The small and large bowel
The small intestine is the part of the body that absorbs most of the nutrients from the food that is digested. The small bowel can be affected in a number of ways and can lead to reduced movement, reduced absorption, dilatation, diverticulae and overgrowth of bacteria (normally the small intestine has a very small number of bacteria). The colon’s main function is to reabsorb water and salts that have been secreted by the rest of the gut and to dispose of the waste in the form of faeces.This can also be affected by dysmotility.
- Nausea and vomiting
- Increased flatus (wind)
- Constipation (colonic involvement)
- It is important to exclude other causes e.g. coeliac disease, large bowel abnormality
- Hydrogen breath test for bacterial overgrowth
- Barium follow through (X-ray investigation of the small bowel)
- Colonoscopy to assess the large bowel
- Prokinetics Loperamide, opiates for diarrhoea
- Laxatives – non-stimulant
- Antibiotics (often cyclical courses) for bacterial over growth
The rectum has the capacity to hold a volume of faeces until such a time that evacuation is possible. Continence is maintained through the help of the anal sphincters. The anorectum is the second most commonly affected part of the gut.
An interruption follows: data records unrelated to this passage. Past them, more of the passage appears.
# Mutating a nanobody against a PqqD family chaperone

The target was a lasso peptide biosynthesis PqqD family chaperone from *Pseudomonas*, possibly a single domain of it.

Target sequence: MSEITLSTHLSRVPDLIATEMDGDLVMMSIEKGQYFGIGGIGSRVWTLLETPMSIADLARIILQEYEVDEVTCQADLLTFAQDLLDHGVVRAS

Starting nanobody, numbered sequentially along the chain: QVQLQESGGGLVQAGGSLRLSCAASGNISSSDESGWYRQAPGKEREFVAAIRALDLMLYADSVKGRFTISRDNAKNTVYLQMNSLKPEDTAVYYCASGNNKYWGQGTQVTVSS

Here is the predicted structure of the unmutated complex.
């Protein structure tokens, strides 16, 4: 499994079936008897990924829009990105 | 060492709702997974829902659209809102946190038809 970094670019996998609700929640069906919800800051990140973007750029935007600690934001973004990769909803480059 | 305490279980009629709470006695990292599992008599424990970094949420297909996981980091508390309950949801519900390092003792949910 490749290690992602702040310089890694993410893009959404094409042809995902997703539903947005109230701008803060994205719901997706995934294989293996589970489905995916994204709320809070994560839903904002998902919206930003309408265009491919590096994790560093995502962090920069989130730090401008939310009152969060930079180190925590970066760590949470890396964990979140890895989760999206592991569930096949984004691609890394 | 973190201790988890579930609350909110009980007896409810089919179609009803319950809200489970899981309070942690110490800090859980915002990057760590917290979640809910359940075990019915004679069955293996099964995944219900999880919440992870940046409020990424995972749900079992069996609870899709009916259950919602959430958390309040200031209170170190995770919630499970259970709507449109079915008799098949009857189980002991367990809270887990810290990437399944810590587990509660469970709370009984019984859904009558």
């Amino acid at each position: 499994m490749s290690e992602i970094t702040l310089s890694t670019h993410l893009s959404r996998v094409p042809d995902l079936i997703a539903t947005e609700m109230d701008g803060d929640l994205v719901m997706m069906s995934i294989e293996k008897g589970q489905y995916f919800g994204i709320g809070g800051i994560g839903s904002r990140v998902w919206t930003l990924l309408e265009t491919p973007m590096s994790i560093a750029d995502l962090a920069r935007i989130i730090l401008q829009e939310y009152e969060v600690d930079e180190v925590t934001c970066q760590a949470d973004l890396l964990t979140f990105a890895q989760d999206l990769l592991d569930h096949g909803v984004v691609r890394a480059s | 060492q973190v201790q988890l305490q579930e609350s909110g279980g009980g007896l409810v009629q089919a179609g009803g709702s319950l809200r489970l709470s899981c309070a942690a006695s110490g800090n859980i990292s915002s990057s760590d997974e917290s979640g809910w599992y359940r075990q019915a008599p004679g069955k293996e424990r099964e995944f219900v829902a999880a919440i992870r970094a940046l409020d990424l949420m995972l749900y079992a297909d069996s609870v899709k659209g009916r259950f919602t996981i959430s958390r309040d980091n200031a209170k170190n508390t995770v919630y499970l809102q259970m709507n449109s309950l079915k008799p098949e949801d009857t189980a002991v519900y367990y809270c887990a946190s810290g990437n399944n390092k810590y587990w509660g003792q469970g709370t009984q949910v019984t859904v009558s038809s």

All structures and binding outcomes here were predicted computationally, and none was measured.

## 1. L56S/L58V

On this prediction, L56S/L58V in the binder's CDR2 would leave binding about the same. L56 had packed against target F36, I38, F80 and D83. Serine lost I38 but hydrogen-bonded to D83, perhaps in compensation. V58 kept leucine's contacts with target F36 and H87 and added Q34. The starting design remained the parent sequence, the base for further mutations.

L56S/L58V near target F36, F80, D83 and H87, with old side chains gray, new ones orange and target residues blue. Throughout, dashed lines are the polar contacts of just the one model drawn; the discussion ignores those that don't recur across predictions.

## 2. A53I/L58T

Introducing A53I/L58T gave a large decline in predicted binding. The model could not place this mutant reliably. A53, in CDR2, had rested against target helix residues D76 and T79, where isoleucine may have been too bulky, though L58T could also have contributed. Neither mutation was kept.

- Anal sphincter atrophy (thinning)
- Neuropathy leading to reduced sensation and reflex impairment
- Rectal prolapse
- Reduced rectal compliance (stiff, less stretchable rectum leading to urgency and increased bowel frequency)
- Increased bowel frequency
- Evacuation difficulty
- Faecal incontinence
- Anorectal physiology studies: tests that check the function and structure of the anal sphincters and rectum and involve a small probe inserted at the tail end
- Barium or MR proctogram: a specialised X-ray test that assesses defecation
This is tailored to individual’s symptoms and the abnormalities found.
- Loperamide, opiates, anal plugs: for treatment of diarrhoea and incontinence
- Biofeedback: behavioural re-training of the gut and exercises of the anorectum
- More specialised treatments: trans-anal irrigation, sacral nerve stimulation, surgery (eg rectal prolapse repair)
Poor oral intake and weight loss can sometimes be a problem in patients with systemic sclerosis. Small but frequent meals and nutritional and vitamin supplements are often adequate treatment. Sometimes more extreme approaches are needed for patients with more severe weight loss and malnutrition who are unable to eat adequately by mouth, such as a small tube passed into the stomach, nasogastric tube, PEG or intravenous feeding. Often these are temporary measures.